(Data to use)

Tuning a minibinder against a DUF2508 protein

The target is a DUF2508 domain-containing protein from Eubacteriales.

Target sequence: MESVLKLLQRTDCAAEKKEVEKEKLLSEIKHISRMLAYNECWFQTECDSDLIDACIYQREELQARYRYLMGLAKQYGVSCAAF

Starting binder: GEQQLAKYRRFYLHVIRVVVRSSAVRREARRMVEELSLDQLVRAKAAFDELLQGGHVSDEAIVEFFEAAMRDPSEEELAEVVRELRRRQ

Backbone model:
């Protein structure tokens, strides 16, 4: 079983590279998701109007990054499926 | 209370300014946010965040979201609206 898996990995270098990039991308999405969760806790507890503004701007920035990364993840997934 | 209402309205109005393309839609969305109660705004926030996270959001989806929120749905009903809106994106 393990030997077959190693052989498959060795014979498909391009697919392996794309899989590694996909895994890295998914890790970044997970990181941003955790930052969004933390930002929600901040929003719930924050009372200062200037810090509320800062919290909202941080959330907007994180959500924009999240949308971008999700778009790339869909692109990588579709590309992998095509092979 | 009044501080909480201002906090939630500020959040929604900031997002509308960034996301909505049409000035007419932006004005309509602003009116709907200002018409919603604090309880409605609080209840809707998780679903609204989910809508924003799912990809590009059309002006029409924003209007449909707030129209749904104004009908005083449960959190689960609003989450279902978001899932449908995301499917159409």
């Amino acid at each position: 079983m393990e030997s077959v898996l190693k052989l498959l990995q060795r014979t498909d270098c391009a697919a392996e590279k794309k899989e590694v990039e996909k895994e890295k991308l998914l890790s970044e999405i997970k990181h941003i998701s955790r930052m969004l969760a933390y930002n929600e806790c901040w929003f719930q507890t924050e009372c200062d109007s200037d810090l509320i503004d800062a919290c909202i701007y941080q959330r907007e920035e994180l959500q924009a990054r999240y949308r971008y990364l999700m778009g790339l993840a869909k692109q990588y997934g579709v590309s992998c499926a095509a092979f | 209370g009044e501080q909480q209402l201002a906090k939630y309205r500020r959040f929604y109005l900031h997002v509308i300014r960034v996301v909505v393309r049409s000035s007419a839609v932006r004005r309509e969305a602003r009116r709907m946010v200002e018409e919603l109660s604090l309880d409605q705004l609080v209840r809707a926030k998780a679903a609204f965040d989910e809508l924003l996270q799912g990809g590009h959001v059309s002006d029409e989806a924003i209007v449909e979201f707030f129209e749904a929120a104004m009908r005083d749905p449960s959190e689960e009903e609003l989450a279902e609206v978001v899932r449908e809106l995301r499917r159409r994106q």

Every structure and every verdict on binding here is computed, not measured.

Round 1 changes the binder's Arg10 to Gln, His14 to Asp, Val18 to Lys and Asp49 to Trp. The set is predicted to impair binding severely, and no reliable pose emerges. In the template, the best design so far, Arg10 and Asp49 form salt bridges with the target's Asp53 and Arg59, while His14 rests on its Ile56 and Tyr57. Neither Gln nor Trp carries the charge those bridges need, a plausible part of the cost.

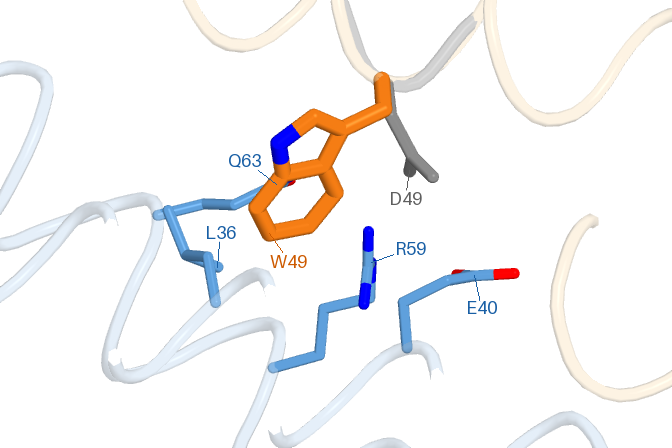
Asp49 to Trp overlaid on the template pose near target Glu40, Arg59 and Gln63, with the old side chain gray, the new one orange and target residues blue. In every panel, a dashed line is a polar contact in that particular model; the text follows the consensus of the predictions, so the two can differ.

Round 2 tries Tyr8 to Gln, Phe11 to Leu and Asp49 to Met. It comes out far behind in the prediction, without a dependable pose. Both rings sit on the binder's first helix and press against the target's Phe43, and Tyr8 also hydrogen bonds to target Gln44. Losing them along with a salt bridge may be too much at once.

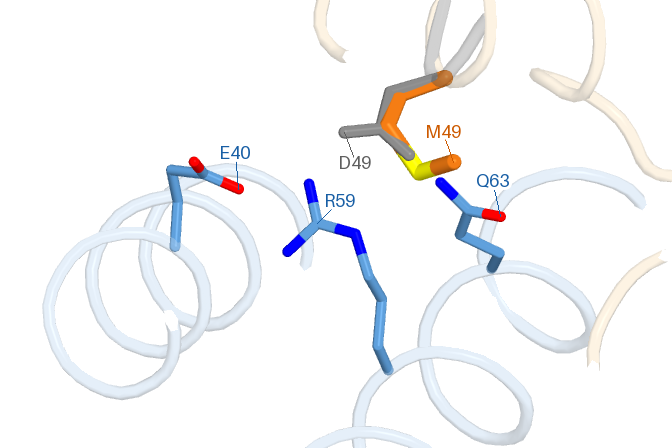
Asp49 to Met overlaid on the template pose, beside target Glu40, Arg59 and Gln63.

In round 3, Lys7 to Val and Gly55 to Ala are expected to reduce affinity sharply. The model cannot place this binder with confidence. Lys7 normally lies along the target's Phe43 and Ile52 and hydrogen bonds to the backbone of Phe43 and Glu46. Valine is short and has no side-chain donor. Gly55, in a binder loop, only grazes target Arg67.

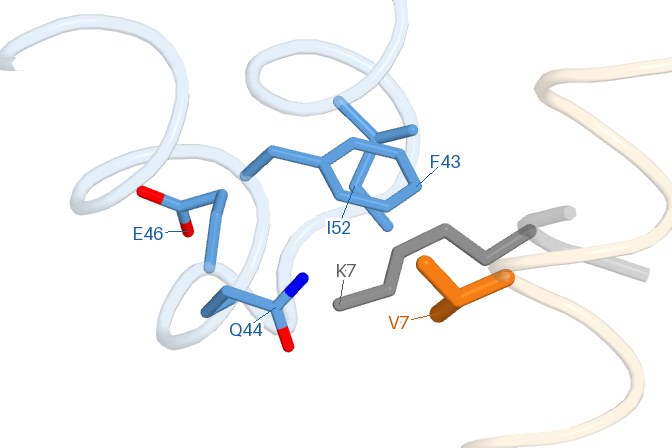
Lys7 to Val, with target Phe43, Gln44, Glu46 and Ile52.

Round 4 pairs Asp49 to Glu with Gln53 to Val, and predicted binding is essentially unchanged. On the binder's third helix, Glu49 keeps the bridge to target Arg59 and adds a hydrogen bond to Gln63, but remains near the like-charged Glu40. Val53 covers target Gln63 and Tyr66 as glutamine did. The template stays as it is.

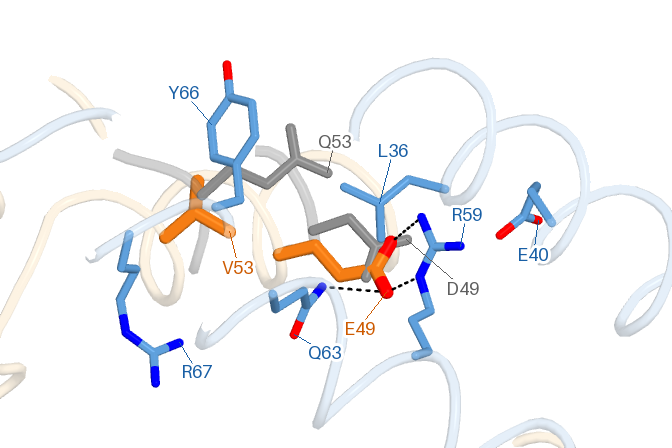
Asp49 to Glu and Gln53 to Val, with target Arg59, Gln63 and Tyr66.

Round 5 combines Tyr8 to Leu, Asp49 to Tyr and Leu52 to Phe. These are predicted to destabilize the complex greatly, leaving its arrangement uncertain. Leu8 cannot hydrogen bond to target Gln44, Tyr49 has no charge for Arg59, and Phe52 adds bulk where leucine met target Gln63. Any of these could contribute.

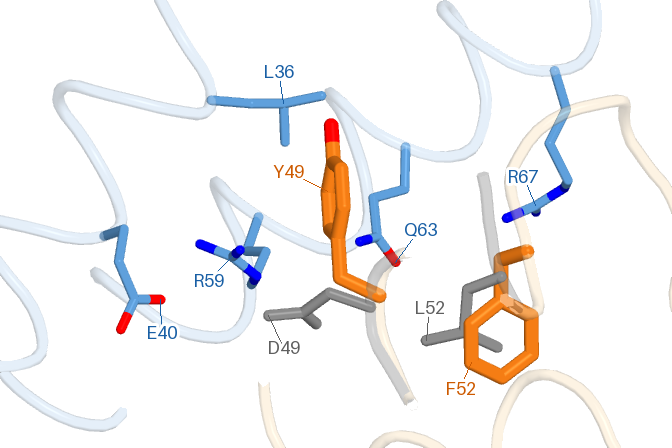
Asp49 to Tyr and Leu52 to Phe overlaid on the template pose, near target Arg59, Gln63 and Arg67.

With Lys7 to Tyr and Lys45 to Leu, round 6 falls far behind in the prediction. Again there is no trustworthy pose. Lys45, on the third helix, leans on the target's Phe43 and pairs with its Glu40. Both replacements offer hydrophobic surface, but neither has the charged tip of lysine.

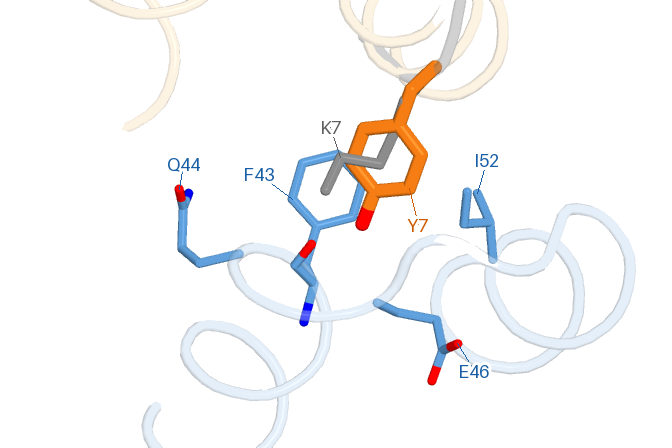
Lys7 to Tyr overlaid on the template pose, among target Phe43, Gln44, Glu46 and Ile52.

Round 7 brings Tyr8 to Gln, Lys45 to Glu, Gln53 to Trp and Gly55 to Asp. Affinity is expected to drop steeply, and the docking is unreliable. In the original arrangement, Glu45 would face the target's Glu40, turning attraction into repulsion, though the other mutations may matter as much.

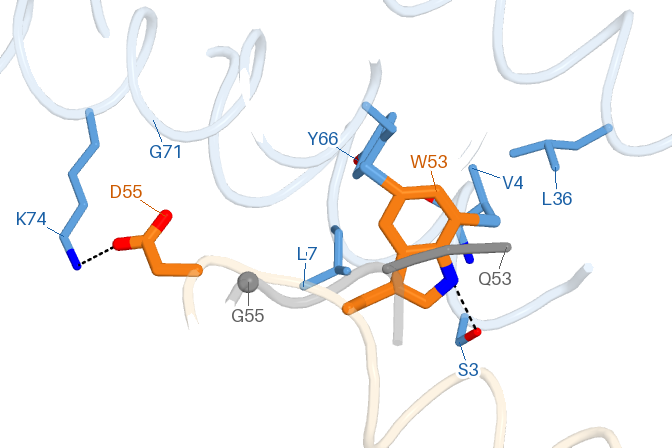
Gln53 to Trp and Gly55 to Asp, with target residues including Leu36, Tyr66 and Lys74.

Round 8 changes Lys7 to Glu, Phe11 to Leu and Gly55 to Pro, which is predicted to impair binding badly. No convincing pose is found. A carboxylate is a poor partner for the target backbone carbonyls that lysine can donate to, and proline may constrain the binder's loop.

(End Data to use)

[Task to complete]
Reproduce exactly the lines above starting at the line containing "Lys7 to Tyr overlaid" and ending at the line containing "Gln53 to Trp and Gly55 to Asp, with", including both, but not the pictures.

[Task answer]
Lys7 to Tyr overlaid on the template pose, among target Phe43, Gln44, Glu46 and Ile52.

Round 7 brings Tyr8 to Gln, Lys45 to Glu, Gln53 to Trp and Gly55 to Asp. Affinity is expected to drop steeply, and the docking is unreliable. In the original arrangement, Glu45 would face the target's Glu40, turning attraction into repulsion, though the other mutations may matter as much.

Gln53 to Trp and Gly55 to Asp, with target residues including Leu36, Tyr66 and Lys74.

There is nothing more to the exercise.